PROVIDED DATA:
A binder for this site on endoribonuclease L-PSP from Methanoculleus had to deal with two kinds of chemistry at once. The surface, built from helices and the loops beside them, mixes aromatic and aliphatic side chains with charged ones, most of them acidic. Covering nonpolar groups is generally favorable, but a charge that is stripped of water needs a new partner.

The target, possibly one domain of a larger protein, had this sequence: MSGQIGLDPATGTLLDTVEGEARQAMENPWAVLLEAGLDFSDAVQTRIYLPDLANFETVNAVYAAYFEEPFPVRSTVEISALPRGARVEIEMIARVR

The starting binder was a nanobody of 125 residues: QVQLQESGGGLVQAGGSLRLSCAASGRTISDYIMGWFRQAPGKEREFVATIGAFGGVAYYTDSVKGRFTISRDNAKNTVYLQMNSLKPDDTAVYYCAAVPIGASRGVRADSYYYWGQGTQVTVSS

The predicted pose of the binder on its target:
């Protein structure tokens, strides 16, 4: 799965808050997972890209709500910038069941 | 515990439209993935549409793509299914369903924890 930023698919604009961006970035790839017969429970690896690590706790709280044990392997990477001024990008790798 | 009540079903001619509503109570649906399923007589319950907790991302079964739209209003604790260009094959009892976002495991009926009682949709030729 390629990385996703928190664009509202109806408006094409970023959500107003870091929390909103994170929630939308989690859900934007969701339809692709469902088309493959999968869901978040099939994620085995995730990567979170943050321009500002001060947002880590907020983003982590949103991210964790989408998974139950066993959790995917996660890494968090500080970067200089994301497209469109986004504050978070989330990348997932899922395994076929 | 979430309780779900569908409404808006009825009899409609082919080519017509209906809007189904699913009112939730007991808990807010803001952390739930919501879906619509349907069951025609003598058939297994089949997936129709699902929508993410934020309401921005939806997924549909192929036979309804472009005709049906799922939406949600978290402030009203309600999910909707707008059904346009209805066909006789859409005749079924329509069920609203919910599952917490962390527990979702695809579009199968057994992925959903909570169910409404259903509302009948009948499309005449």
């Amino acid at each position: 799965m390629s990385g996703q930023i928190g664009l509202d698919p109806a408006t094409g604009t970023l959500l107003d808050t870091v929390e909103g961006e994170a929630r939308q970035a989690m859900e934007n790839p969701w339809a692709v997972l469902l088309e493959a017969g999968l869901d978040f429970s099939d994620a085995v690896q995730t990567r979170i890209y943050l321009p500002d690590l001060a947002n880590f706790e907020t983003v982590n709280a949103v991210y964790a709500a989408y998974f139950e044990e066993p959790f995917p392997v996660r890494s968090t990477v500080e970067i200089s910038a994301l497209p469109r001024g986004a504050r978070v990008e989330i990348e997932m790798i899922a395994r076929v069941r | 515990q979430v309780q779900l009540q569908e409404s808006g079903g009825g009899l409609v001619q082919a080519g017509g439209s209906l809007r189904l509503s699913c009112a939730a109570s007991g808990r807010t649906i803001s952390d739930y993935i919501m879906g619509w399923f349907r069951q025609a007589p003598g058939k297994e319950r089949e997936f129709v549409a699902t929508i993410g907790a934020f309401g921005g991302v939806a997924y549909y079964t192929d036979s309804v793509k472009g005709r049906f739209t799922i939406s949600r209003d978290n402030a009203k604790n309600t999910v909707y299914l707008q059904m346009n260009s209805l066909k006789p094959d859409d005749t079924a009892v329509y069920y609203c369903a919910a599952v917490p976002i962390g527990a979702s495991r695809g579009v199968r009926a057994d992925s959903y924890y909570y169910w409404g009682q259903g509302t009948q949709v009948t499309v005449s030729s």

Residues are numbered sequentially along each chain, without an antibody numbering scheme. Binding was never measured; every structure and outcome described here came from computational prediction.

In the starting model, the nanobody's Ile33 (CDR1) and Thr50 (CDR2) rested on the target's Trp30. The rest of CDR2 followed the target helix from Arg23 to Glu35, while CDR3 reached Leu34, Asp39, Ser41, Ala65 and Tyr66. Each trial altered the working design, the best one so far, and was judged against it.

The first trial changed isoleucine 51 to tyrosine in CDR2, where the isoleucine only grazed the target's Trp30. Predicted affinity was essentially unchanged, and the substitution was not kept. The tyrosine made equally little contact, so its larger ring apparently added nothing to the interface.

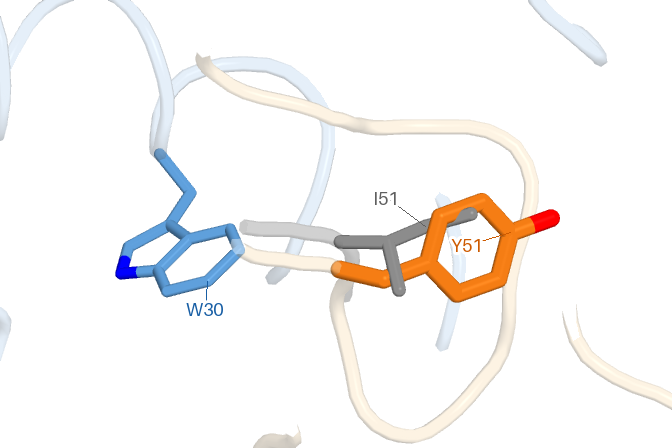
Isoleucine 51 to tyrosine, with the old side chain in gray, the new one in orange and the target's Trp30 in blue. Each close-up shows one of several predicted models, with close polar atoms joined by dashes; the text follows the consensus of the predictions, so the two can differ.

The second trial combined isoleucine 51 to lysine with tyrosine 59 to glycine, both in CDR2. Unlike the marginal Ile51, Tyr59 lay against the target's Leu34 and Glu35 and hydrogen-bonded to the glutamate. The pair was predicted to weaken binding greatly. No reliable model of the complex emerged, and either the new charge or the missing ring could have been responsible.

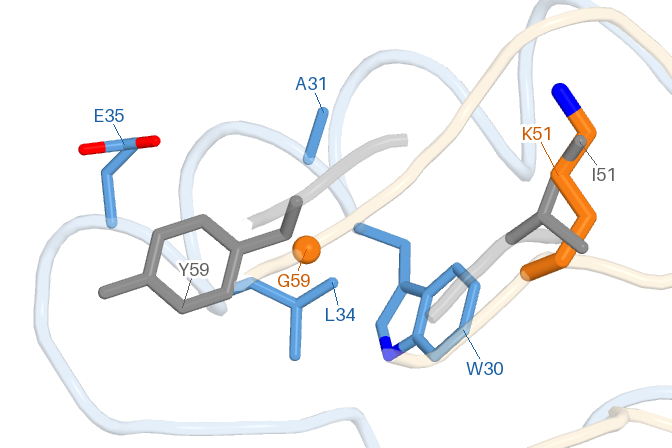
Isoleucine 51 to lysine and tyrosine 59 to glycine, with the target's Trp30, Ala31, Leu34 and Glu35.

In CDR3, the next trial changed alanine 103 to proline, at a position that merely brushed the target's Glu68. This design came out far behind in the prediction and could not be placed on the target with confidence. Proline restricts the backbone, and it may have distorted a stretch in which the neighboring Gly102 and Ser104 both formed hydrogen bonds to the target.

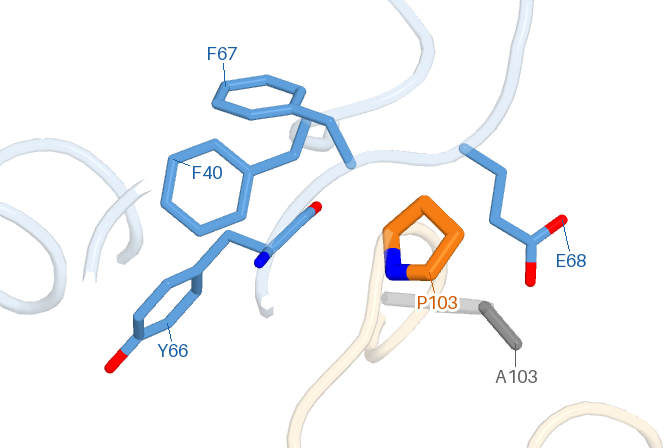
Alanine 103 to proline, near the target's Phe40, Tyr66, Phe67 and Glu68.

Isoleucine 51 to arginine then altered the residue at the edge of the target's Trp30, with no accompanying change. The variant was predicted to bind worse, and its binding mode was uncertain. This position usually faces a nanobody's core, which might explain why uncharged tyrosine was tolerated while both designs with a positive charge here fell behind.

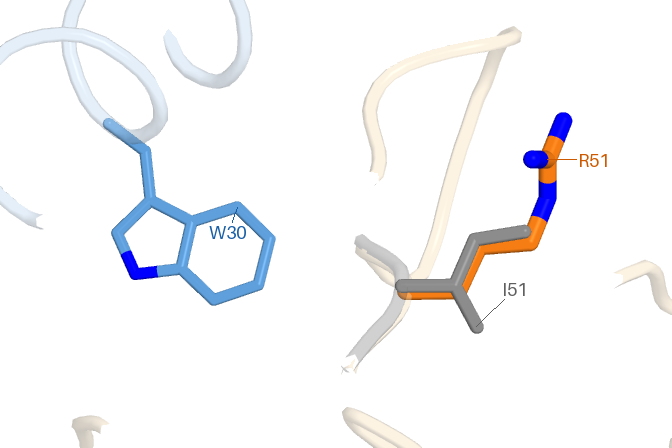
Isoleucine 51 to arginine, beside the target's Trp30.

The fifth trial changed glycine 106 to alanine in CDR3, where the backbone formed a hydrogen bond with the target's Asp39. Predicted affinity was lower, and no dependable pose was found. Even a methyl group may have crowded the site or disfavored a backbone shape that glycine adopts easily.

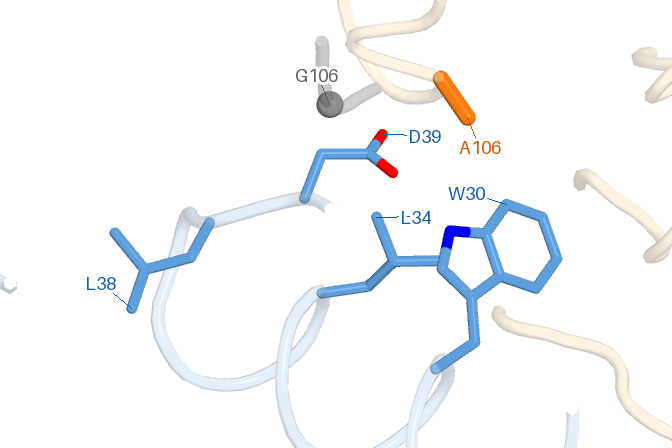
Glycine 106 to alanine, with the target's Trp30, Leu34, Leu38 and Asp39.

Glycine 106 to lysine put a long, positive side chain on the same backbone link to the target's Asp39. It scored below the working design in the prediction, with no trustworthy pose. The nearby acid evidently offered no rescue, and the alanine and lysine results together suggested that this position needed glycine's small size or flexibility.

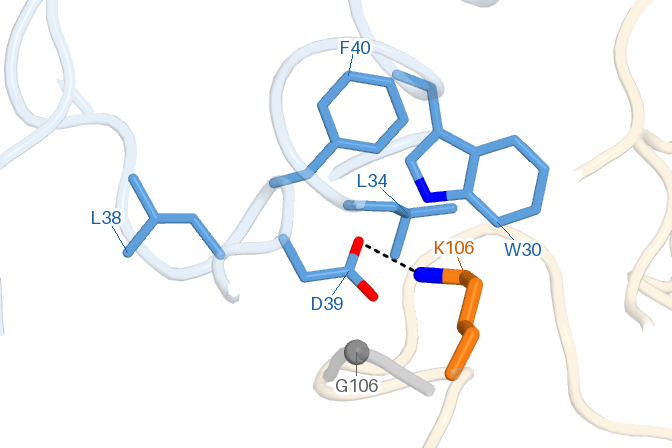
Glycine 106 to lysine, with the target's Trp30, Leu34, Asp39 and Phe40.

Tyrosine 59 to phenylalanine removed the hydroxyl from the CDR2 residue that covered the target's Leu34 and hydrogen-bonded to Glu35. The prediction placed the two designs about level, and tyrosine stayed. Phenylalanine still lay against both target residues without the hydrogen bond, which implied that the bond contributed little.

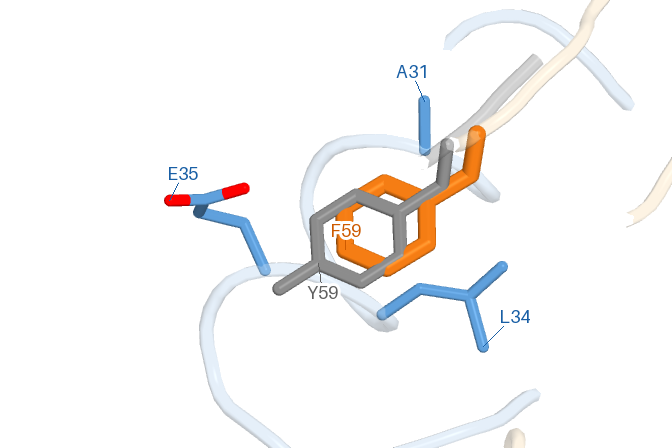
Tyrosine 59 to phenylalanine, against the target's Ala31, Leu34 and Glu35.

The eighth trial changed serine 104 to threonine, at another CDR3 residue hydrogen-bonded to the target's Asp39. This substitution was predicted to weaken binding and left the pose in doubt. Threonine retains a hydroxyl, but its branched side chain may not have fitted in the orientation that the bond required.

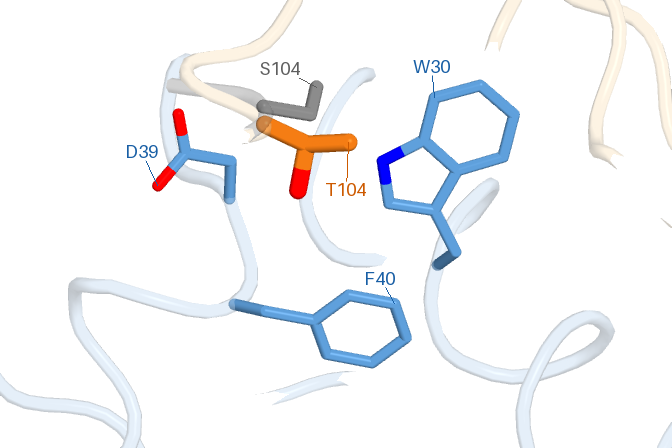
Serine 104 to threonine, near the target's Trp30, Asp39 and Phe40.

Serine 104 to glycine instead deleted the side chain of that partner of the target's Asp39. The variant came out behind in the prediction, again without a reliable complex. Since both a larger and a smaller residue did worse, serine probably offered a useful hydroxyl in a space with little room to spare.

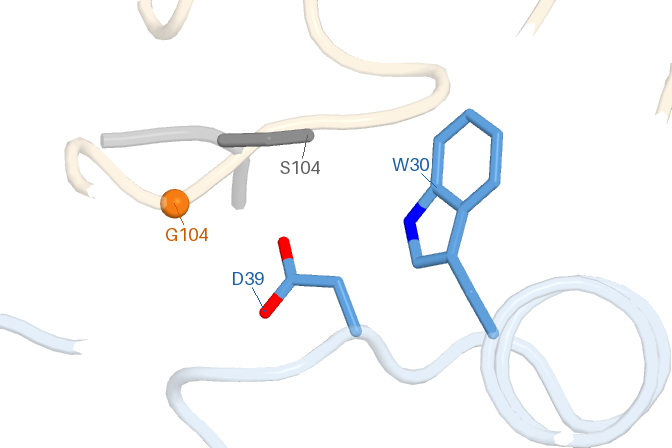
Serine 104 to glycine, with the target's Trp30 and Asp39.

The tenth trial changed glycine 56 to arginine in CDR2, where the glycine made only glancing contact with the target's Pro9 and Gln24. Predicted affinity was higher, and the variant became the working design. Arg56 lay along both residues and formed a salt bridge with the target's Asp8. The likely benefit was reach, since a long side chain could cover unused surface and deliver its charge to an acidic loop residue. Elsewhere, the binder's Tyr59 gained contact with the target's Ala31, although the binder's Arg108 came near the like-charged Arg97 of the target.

YOUR GOAL: From the start of the data to the line that holds "The predicted pose", retype each line exactly, with both ends included.

RESPONSE TO THIS EXERCISE:
A binder for this site on endoribonuclease L-PSP from Methanoculleus had to deal with two kinds of chemistry at once. The surface, built from helices and the loops beside them, mixes aromatic and aliphatic side chains with charged ones, most of them acidic. Covering nonpolar groups is generally favorable, but a charge that is stripped of water needs a new partner.

The target, possibly one domain of a larger protein, had this sequence: MSGQIGLDPATGTLLDTVEGEARQAMENPWAVLLEAGLDFSDAVQTRIYLPDLANFETVNAVYAAYFEEPFPVRSTVEISALPRGARVEIEMIARVR

The starting binder was a nanobody of 125 residues: QVQLQESGGGLVQAGGSLRLSCAASGRTISDYIMGWFRQAPGKEREFVATIGAFGGVAYYTDSVKGRFTISRDNAKNTVYLQMNSLKPDDTAVYYCAAVPIGASRGVRADSYYYWGQGTQVTVSS

The predicted pose of the binder on its target:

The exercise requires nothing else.